#### Goal of the exercise:
Which lines in the data below contain the string "from"? Show each one.

#### The data:
------------

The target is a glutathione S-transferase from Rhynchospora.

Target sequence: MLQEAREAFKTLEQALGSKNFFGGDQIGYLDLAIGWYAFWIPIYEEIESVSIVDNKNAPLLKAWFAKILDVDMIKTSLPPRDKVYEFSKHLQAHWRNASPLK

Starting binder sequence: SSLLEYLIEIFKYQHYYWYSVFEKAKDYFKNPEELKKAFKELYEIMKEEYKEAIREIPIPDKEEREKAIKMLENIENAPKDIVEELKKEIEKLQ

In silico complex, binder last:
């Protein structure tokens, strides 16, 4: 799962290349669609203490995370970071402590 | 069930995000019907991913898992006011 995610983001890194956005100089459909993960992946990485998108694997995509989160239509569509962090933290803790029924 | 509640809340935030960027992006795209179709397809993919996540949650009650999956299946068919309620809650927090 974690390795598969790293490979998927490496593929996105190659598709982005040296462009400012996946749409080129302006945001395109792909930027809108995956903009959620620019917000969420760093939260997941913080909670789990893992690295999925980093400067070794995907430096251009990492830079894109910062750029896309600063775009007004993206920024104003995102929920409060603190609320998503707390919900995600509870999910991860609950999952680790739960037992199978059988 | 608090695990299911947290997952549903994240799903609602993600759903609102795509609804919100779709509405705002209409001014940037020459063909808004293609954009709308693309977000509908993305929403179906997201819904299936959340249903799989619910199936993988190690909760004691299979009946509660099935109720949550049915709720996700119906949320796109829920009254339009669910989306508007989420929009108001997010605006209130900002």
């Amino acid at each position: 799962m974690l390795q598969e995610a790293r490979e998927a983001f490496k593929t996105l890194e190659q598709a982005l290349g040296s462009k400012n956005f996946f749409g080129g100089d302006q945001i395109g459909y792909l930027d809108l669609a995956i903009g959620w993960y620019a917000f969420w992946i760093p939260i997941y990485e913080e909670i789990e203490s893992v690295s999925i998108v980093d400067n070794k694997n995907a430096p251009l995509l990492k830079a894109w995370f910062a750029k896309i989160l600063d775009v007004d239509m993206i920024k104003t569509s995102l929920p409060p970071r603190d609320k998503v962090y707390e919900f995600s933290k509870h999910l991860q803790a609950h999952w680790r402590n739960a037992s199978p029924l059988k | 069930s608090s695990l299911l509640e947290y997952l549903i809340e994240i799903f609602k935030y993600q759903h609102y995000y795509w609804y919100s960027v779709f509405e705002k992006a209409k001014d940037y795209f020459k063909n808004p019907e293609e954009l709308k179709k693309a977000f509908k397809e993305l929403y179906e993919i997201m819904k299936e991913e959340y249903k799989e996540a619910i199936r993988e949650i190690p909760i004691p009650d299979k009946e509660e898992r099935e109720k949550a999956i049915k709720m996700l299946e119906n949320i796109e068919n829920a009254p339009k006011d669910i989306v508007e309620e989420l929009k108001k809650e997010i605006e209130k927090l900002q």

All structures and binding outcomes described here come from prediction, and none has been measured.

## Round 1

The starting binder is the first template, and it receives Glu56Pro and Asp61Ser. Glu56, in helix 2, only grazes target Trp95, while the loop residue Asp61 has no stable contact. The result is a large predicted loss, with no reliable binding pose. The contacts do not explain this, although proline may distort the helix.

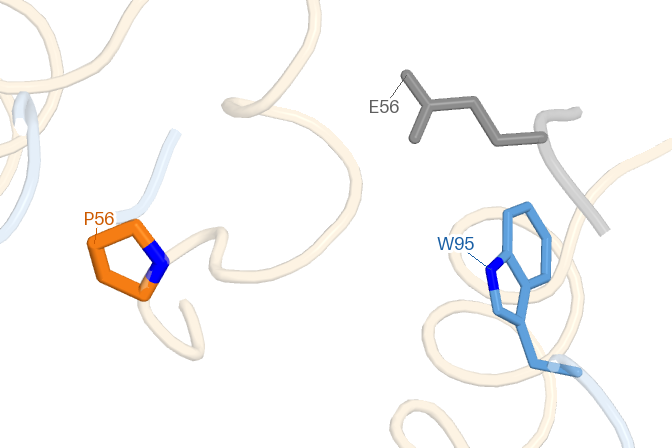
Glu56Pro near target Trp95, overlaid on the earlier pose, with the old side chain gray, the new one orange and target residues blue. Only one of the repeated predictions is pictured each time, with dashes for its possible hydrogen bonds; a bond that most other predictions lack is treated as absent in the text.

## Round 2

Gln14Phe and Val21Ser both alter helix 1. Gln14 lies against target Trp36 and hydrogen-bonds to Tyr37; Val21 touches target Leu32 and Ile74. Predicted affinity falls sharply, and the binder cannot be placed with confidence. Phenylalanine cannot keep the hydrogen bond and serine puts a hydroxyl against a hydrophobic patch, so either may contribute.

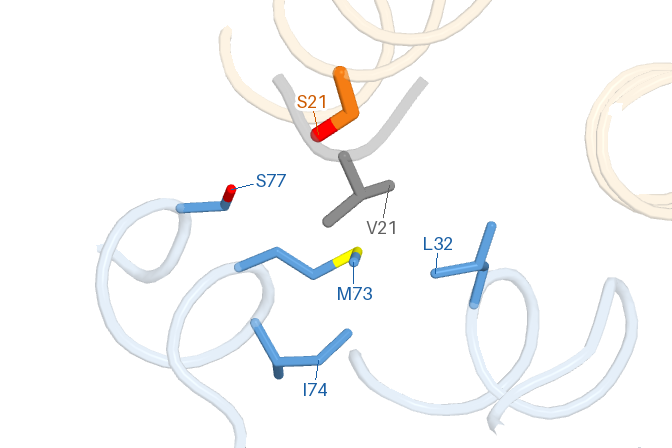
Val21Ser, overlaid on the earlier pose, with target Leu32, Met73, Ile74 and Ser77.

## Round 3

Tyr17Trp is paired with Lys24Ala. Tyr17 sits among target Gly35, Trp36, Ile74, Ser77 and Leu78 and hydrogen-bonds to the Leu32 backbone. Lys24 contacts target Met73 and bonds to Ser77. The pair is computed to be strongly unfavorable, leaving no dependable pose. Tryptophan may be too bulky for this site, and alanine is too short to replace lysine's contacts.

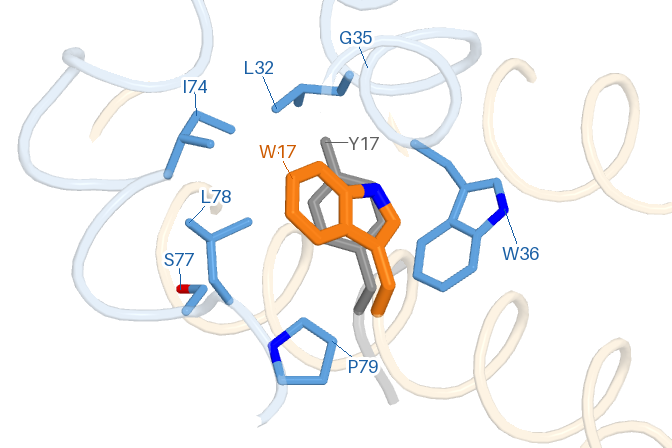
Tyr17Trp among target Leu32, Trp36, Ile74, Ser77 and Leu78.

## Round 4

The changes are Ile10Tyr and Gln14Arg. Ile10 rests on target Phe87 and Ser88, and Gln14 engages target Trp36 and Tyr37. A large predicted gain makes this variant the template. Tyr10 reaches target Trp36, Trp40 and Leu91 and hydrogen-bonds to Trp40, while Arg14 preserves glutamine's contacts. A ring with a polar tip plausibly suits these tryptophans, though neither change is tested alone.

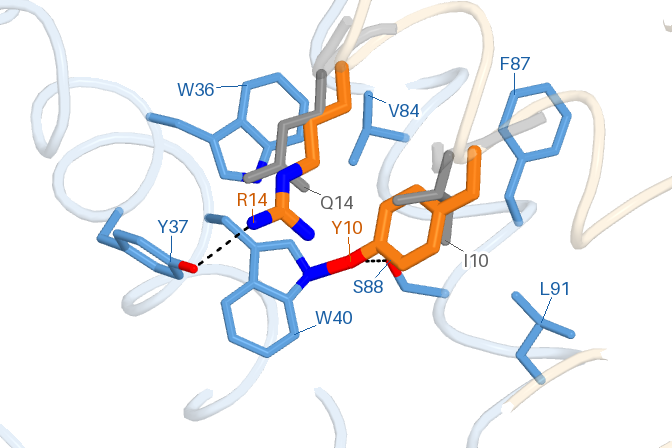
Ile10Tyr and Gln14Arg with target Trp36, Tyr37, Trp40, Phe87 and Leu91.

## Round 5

------------

#### Exercise output:
The target is a glutathione S-transferase from Rhynchospora.
All structures and binding outcomes described here come from prediction, and none has been measured.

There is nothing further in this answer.